Data extracts START
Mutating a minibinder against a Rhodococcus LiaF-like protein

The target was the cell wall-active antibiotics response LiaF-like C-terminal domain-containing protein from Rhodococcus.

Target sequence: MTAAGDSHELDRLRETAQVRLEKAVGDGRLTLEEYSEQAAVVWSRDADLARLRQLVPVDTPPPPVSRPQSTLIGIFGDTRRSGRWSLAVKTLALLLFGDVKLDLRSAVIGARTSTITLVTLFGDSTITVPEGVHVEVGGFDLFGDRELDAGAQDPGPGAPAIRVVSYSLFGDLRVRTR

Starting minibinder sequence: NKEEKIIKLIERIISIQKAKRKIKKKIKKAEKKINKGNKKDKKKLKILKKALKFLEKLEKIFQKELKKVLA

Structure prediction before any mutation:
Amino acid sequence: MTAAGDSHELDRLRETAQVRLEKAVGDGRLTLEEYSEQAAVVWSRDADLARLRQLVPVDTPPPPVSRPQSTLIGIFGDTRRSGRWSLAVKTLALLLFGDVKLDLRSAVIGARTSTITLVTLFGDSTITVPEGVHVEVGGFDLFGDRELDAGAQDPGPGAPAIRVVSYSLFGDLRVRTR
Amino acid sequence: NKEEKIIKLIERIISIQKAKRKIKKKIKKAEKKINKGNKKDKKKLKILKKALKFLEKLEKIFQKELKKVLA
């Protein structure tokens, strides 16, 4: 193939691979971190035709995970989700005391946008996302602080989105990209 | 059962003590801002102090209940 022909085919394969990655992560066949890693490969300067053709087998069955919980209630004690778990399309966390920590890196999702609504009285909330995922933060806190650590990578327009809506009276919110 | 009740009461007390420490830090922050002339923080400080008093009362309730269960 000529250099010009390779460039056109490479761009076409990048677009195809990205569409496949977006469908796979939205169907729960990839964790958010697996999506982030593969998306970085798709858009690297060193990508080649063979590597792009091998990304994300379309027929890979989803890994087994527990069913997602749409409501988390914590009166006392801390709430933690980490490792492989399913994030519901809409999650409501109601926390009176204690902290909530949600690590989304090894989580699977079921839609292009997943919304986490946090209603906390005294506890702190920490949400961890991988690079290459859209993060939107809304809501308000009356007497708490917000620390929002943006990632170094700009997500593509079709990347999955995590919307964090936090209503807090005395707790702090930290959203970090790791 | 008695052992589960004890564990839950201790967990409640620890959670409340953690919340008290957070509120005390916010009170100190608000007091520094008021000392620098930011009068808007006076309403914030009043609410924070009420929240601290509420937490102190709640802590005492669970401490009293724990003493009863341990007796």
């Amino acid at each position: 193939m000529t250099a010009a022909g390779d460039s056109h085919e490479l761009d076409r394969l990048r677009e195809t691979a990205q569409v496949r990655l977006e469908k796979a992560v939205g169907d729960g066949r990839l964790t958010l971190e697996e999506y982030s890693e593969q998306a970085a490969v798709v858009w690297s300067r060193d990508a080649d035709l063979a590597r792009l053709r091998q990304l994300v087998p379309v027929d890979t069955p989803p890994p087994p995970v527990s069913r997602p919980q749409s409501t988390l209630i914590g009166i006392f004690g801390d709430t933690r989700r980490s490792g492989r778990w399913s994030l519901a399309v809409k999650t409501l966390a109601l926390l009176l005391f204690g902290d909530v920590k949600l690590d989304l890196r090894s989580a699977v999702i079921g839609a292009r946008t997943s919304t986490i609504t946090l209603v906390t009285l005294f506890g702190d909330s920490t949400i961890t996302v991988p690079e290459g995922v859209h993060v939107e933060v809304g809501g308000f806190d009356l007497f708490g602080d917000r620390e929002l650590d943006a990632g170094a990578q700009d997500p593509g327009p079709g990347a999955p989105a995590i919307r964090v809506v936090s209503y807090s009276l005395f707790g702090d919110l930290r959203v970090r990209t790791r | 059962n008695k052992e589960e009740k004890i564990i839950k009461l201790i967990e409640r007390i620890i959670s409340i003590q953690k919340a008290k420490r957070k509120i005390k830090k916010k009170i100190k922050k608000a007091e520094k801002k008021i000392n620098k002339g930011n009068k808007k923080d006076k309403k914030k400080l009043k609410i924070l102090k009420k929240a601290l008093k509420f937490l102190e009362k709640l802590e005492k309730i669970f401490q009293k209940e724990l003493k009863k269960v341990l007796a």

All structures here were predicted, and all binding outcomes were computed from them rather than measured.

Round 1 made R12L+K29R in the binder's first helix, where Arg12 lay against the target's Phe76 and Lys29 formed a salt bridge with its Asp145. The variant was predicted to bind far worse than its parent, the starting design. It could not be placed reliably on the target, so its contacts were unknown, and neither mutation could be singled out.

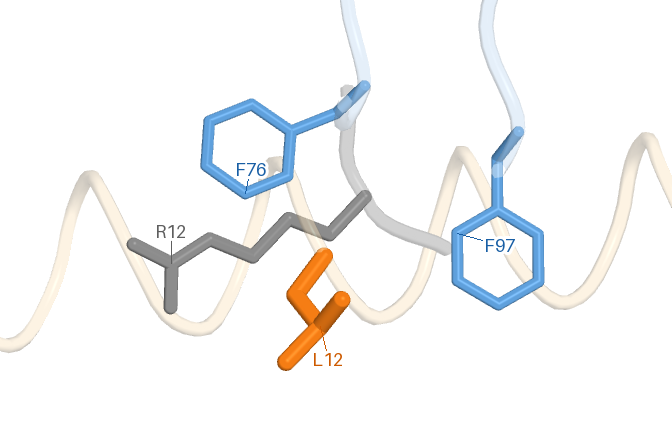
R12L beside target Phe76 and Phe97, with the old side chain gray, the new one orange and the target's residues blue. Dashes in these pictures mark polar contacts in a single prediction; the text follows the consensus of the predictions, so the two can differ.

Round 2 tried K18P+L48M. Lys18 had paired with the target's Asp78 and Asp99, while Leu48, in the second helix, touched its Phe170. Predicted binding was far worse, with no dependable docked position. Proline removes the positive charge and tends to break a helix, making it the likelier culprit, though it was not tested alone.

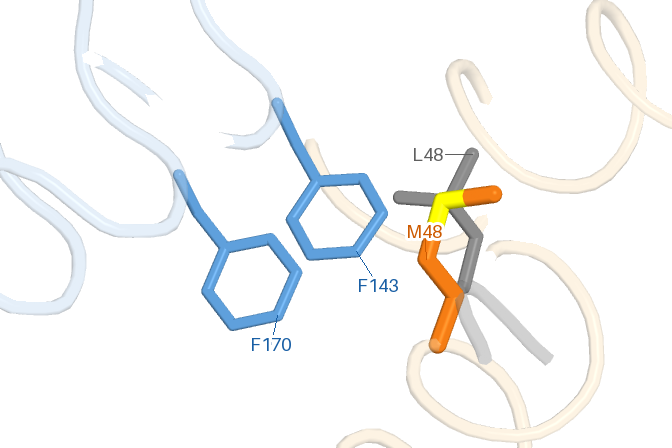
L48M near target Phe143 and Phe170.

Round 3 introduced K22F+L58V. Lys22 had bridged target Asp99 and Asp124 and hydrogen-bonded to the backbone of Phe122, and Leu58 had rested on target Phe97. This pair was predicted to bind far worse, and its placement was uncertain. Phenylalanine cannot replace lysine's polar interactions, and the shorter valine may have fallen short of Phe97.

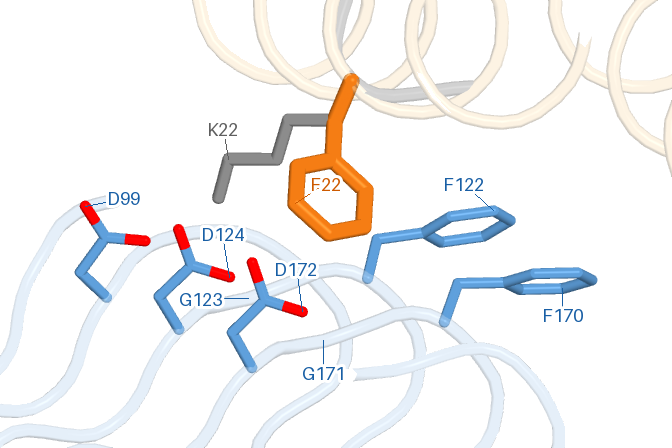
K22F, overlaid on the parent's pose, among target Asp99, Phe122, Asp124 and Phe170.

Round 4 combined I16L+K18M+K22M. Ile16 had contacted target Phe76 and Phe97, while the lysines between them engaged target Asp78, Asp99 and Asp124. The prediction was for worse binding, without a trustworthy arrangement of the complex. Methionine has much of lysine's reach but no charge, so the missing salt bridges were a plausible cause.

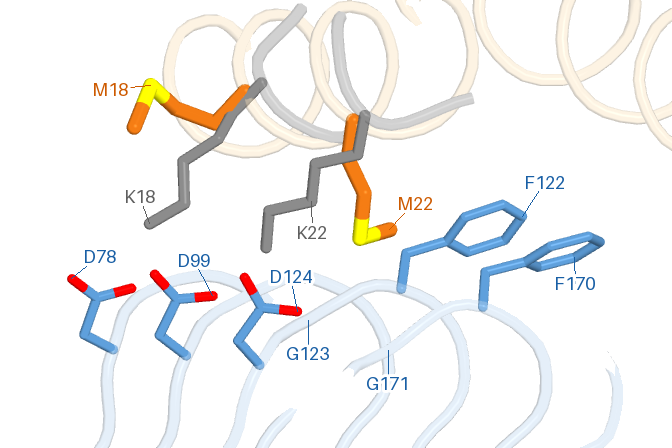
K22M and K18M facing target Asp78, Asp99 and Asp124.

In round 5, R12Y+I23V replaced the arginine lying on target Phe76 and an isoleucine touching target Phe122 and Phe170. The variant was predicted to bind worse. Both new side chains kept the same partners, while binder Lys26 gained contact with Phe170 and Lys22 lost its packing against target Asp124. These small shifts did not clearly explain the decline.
Data extracts END
* Activity
Search the records for the word "sequence" and copy every line where it occurs.

* Solution
Target sequence: MTAAGDSHELDRLRETAQVRLEKAVGDGRLTLEEYSEQAAVVWSRDADLARLRQLVPVDTPPPPVSRPQSTLIGIFGDTRRSGRWSLAVKTLALLLFGDVKLDLRSAVIGARTSTITLVTLFGDSTITVPEGVHVEVGGFDLFGDRELDAGAQDPGPGAPAIRVVSYSLFGDLRVRTR
Starting minibinder sequence: NKEEKIIKLIERIISIQKAKRKIKKKIKKAEKKINKGNKKDKKKLKILKKALKFLEKLEKIFQKELKKVLA
Amino acid sequence: MTAAGDSHELDRLRETAQVRLEKAVGDGRLTLEEYSEQAAVVWSRDADLARLRQLVPVDTPPPPVSRPQSTLIGIFGDTRRSGRWSLAVKTLALLLFGDVKLDLRSAVIGARTSTITLVTLFGDSTITVPEGVHVEVGGFDLFGDRELDAGAQDPGPGAPAIRVVSYSLFGDLRVRTR
Amino acid sequence: NKEEKIIKLIERIISIQKAKRKIKKKIKKAEKKINKGNKKDKKKLKILKKALKFLEKLEKIFQKELKKVLA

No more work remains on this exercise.